So, perhaps there is already a bit of a clue there as to the difference that the New Testament makes. It is not that suddenly worship becomes about “All of life” having only been about specific times and places, it is that in Christ, we are all now priests, with direct access to God.
- Old Testament Worship as mediated was centred upon the Temple and the Priesthood
Sticking with the Old Testament for a little while, we see a few things. First that worship is an instinctive response to God’s visible Shekinah presence. If worship is to do with homage, giving worth, devotion, praising, bowing down, prostrating then it is unsurprising to see that when the people of Israel saw the pillar of cloud, they stopped to worship, where they were (Exodus 33:10).
Furthermore, it is no surprise to see pagan worship associated with cultic sites or temples because, pagan worshippers were seeking to approach the visible representation of their gods. Whilst the Israelites were commanded not to make images of Yahweh, the Temple did represent his presence and at times, his visible Shekinah presence was seen there.
And so, for both pagans and covenant keepers alike, there is a strong connection between worship and sacrifice. You worship and you offer sacrifices at the altar (1 Samuel 1:3; 2 Chronicles 32:12). Therefore, worship is mediated, through the priests. But worship is still about the whole of life. Notice how people are to worship. They are to bring the first fruits of their crops, of their work as offerings (Deuteronomy 26:10).
What this also means is that worship, because it was focused on the place was also centred around the great events, the Festivals that happened throughout the year, when the people would go up to Jerusalem and the Temple. This enabled their thanks and praise offerings to be mediated and acceptable because the priests were there, because sacrifices had been offered and because God’s manifest presence was there.
It is worth remembering that weekly Sabbath gatherings were not intended to duplicate or replicate the Temple, festival gatherings but took on a different purpose. Primarily they were about coming together for teaching and instruction. This moves us on to a third point.
- The primary purpose of gathering was to hear God.
When we look through the Old Testament and see the call for God’s people to gather or assemble. It is not in order to worship with their singing and prayers. Yes, there is a vertical dynamic but it is from God to man not man to God. They gather to hear God speak to them, to be taught God’s Law, to witness God’s might deeds and his judgements (Gen 49:2; Lev 8:3; Num 20:8; Deut 31:12).
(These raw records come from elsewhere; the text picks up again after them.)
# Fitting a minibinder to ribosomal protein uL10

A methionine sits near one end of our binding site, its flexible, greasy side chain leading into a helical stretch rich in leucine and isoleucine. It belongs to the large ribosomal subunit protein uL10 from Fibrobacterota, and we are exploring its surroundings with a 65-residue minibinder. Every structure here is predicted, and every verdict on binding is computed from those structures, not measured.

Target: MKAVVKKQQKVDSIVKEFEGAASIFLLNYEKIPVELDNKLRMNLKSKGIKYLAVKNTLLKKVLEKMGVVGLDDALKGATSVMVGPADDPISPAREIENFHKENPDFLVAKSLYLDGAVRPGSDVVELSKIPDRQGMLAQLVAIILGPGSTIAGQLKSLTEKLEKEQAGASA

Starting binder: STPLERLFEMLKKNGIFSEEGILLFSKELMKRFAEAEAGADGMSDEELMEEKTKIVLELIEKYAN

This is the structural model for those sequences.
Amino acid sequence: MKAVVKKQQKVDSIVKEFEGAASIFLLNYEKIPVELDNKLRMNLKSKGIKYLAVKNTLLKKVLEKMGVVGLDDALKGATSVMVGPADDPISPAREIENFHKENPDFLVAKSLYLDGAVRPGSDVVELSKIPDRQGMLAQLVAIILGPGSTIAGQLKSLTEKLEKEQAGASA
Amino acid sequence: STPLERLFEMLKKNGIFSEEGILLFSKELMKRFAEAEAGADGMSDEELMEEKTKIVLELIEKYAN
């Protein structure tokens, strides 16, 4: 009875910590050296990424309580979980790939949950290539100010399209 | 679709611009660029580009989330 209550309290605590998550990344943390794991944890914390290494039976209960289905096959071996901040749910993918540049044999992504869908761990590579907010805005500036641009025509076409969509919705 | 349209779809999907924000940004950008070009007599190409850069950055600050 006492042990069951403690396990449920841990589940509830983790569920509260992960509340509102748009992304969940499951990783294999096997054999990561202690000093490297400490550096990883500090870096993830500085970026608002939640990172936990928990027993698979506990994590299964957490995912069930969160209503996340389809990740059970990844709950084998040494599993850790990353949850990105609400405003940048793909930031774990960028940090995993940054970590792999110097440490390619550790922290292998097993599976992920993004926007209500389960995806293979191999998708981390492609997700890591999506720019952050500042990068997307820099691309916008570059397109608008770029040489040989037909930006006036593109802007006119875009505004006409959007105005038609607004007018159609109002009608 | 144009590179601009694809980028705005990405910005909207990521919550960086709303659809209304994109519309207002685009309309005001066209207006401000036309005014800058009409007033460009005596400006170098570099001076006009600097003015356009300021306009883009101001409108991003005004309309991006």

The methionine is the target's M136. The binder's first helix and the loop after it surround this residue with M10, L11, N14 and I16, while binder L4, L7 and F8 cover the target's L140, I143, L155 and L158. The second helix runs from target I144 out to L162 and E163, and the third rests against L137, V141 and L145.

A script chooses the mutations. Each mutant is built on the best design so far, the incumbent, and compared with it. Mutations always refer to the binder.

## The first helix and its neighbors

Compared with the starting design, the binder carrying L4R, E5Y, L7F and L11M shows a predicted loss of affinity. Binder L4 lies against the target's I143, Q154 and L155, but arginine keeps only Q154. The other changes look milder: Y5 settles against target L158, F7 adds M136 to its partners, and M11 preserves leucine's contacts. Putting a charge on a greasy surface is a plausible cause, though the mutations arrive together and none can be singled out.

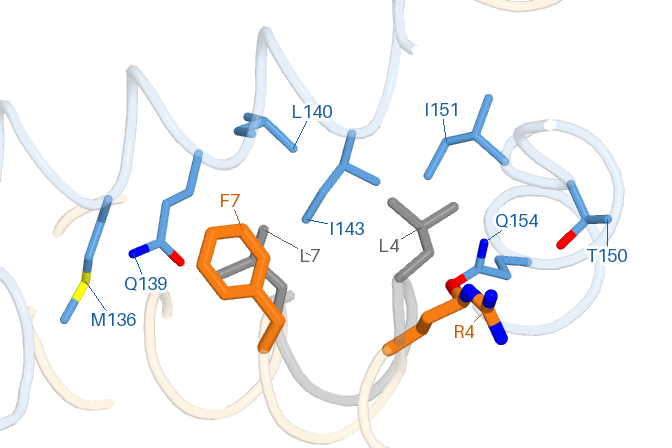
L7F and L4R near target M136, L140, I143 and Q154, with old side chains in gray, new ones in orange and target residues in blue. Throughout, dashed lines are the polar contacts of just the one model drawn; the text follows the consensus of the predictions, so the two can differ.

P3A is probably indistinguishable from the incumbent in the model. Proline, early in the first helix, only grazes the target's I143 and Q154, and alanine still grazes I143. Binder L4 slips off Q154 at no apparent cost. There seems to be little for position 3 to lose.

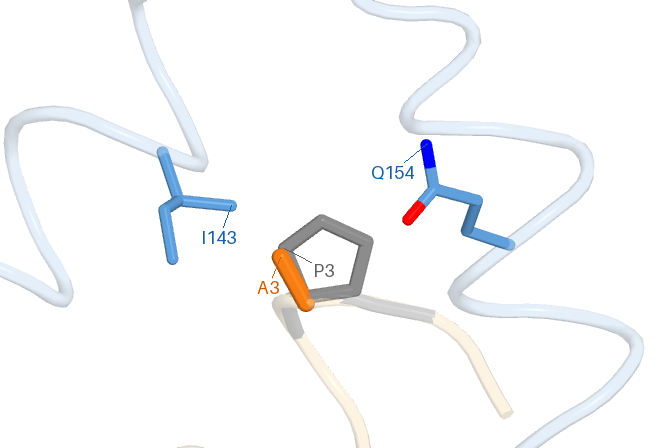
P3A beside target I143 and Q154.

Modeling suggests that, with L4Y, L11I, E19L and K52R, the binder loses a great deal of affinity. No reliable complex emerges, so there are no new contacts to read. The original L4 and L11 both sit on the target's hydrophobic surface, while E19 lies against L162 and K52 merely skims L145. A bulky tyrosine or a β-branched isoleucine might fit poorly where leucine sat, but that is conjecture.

I think it is reasonable to suggest that this points to the priority for us gathering or assembling. We gather to hear God speak to us, together corporately. We may also be said to gather as witnesses when we remember the Lord’s death in communion, witness baptisms or are there as members of the body use their spiritual gifts to God’s glory.
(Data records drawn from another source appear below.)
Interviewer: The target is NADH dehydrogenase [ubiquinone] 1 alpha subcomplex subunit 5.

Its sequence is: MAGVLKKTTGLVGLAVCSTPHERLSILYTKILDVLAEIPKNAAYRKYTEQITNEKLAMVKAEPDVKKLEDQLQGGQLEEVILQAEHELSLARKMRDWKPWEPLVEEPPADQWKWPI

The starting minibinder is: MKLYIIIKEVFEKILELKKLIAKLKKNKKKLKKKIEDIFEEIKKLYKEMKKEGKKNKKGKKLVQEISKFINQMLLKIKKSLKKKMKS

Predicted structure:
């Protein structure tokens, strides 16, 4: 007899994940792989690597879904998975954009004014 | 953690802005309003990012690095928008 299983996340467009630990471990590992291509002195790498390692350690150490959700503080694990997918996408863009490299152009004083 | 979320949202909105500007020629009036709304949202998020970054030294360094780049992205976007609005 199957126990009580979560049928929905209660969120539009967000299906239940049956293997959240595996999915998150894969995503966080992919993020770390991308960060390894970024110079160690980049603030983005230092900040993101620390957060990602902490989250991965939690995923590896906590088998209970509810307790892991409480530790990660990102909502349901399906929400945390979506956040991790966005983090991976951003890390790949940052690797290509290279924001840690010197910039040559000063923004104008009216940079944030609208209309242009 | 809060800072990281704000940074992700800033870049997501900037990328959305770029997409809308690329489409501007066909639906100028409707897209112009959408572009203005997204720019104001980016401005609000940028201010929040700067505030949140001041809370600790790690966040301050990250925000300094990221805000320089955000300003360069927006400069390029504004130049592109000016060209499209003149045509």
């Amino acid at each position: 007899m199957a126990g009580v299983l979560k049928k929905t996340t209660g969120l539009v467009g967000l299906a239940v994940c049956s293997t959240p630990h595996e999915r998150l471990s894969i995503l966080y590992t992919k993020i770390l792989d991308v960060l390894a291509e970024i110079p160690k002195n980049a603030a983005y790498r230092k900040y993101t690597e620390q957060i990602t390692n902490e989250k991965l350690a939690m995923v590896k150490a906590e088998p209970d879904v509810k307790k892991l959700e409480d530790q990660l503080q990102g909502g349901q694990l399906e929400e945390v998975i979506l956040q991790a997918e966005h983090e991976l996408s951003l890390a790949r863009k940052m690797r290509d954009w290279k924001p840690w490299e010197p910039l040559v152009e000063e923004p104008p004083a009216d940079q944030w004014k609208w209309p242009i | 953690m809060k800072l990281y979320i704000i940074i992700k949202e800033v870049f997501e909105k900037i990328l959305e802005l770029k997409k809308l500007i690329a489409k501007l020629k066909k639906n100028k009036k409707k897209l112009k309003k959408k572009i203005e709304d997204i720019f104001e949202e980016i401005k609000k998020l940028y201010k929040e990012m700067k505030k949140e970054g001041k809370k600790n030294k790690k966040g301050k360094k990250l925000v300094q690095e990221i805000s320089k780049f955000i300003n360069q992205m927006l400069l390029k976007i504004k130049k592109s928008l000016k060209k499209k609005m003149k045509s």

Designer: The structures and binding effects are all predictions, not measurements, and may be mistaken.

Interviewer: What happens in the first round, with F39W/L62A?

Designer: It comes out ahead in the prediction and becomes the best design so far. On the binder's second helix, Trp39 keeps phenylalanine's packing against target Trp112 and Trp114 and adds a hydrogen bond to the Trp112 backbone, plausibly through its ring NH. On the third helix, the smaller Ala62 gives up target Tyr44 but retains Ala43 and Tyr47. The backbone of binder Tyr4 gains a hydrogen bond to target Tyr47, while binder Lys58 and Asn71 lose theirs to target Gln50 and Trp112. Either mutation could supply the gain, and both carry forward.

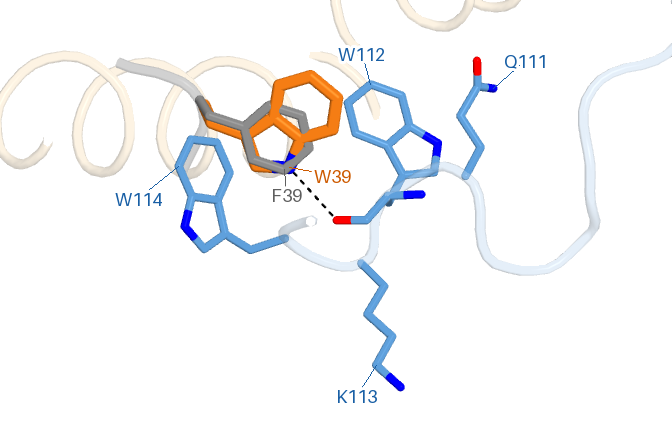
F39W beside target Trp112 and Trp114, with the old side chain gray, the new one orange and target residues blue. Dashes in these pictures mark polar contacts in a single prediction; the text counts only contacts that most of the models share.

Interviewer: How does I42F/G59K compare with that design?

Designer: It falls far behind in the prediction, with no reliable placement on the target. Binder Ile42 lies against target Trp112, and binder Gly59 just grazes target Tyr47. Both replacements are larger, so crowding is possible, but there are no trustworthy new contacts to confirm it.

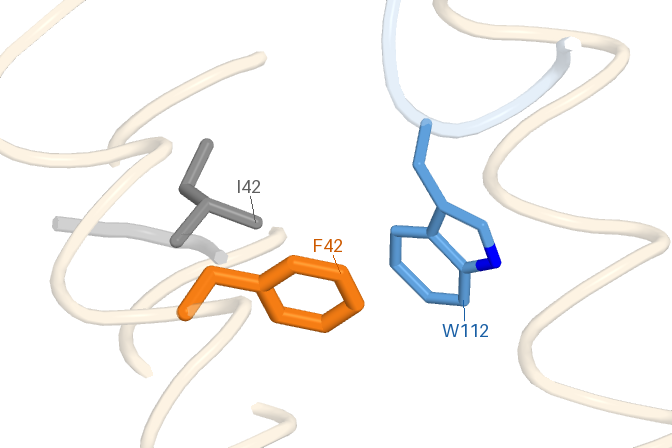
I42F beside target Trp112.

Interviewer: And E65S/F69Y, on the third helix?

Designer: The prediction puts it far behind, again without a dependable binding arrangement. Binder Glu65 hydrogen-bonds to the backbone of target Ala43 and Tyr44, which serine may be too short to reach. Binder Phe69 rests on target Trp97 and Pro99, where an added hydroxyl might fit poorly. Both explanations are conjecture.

New Covenant/New Testament worship
I think that Peterson, Roberts and Taylor are right in terms of their assessment about what primarily goes on in the New Testament. Acts 2:42-47, although it does not describe what happens on a Sunday but rather what was happening daily, in the aftermath of the Pentecost festival suggests that there is a meeting together to hear God, to witness, to look out for each other etc much as we have described above.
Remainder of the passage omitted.